Positional Encoding
How a transformer knows what order the words came in — a patch for the architecture's blindness to sequence, and the thing that decides how far context can stretch.
When not to use it
- (You need something. The question is which, and how far to trust it.)*
- Learned absolute encodings, if you'll ever exceed the training length. They cannot extrapolate — there's no embedding for a position you never trained.
- Naive RoPE far past training length. Without interpolation or scaling, quality degrades in ways that don't announce themselves.
- ALiBi, if long-range attention is the point. The recency prior is a feature for most language and a bug for retrieval over long documents.
Reach for something else instead
- RoPE — the current default, and what almost everything uses.

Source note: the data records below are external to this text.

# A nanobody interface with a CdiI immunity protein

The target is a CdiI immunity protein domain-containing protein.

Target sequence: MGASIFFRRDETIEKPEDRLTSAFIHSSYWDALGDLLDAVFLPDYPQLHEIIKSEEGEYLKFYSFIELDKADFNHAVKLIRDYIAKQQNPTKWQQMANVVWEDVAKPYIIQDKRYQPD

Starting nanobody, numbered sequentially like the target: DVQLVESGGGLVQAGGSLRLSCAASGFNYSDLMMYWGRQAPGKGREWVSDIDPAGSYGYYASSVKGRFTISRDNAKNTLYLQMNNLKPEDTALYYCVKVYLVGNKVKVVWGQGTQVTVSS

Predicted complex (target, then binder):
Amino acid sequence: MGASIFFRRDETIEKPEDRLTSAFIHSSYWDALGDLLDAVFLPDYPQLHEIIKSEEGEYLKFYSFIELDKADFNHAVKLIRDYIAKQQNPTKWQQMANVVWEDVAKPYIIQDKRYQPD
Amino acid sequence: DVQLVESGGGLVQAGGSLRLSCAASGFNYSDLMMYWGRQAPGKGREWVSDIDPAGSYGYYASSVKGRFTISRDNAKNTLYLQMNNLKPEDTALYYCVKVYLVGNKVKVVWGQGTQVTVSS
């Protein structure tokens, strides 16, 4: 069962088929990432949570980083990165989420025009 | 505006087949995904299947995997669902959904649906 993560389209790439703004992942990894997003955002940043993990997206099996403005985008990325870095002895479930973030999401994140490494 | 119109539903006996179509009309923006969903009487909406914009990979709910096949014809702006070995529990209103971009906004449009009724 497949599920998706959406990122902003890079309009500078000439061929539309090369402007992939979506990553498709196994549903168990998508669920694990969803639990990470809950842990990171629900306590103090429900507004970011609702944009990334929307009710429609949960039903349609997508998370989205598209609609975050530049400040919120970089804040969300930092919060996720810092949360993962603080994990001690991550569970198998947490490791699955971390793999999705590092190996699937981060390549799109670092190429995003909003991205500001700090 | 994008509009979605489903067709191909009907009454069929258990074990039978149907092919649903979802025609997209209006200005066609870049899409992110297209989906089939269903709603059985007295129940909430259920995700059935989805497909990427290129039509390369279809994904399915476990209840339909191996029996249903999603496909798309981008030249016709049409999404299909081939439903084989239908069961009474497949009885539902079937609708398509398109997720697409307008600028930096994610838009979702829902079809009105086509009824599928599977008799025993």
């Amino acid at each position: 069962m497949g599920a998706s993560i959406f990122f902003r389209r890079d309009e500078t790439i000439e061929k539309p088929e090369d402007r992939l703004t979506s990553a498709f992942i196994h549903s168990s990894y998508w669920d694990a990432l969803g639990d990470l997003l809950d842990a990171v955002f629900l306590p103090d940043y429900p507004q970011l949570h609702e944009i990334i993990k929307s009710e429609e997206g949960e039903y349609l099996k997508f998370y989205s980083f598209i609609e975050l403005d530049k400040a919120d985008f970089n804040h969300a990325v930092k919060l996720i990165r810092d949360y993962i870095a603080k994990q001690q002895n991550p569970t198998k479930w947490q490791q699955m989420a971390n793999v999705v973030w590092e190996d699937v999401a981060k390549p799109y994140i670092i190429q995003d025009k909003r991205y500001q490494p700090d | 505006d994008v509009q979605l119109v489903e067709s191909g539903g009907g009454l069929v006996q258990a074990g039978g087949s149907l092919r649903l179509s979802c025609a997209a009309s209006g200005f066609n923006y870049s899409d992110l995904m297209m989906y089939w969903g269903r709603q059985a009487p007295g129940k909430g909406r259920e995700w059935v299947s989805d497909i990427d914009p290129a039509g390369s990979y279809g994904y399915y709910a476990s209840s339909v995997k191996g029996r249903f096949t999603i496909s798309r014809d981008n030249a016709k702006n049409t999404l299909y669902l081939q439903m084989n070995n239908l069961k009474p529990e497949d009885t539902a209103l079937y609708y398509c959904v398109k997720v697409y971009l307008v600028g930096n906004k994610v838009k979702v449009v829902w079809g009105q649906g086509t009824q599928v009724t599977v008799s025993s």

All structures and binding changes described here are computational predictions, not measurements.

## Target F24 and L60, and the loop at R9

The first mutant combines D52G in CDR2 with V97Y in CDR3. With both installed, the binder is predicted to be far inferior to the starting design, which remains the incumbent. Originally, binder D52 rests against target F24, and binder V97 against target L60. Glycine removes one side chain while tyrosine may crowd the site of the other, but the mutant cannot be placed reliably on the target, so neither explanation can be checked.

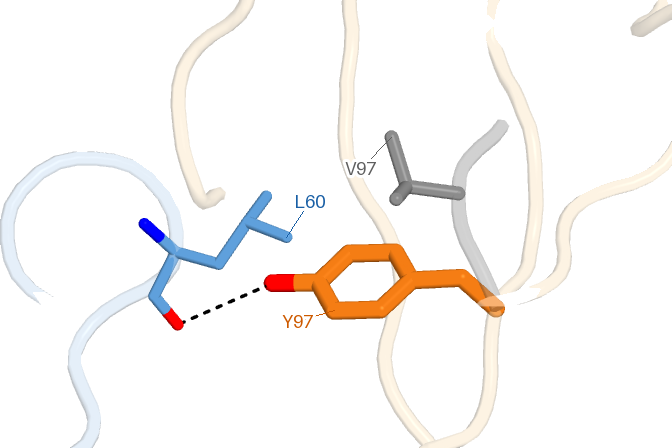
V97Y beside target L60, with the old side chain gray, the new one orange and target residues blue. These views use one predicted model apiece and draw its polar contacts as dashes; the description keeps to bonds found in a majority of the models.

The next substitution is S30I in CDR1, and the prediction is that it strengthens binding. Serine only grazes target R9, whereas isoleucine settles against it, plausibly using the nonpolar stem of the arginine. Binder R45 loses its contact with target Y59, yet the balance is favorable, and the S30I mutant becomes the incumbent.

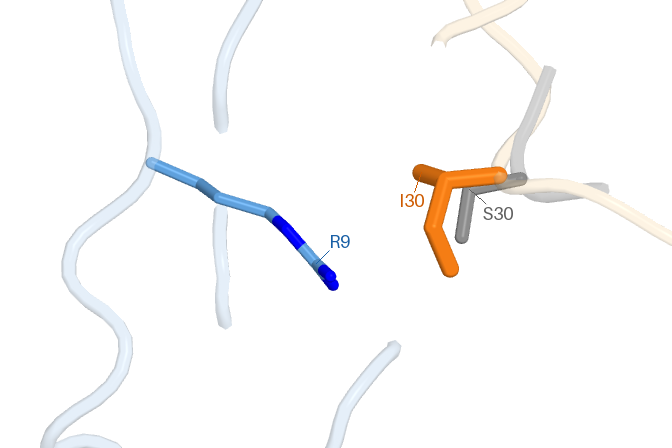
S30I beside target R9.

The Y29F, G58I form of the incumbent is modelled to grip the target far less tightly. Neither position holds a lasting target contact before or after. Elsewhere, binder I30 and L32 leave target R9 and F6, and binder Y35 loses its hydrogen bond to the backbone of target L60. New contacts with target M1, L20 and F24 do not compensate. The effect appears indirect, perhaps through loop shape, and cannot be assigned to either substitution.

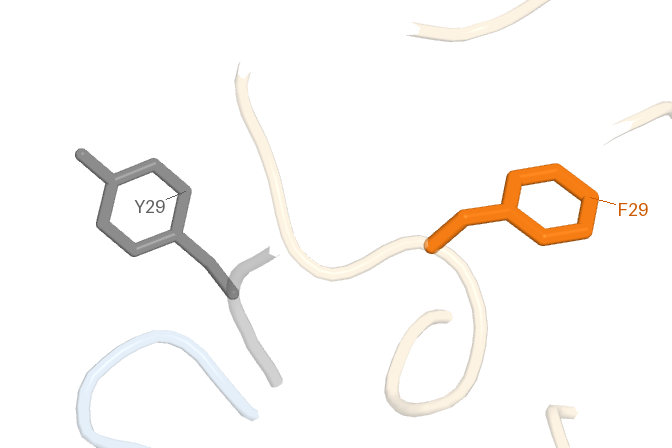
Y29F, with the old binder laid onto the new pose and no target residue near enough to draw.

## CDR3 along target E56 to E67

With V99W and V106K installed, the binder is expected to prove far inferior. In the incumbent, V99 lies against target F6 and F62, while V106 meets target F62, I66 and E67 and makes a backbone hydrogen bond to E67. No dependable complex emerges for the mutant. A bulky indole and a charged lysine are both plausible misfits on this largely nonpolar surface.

- ALiBi — better native extrapolation, at the cost of a recency bias.
- YaRN / NTK-aware scaling — how existing models get longer context without retraining.
- No positional encoding — apparently viable in decoder-only models, because the causal mask leaks position.
Sources & further reading
- Vaswani et al. (2017), Attention Is All You Need — sinusoidal encodings; the original patch for order-blindness.
- Su et al. (2021), RoFormer: Enhanced Transformer with Rotary Position Embedding — RoPE, and why relative position falls out of a rotation.
- Press, Smith & Lewis (2021), Train Short, Test Long: Attention with Linear Biases Enables Input Length Extrapolation — ALiBi; extrapolation by having nothing to extrapolate.
Primary sources, listed so you can check the claims on this page rather than take them on trust.
Where people go wrong
- Assuming a long context window means good long-context performance. Usually it's interpolation plus a brief fine-tune, and attention may not reach the far end.
- Using learned absolute encodings then needing extrapolation. That door was closed at training time.
- Treating positional encoding as a solved implementation detail. It's the component that caps your context.
- Reading "128k context" as a capability claim rather than a spec. Test where attention actually degrades.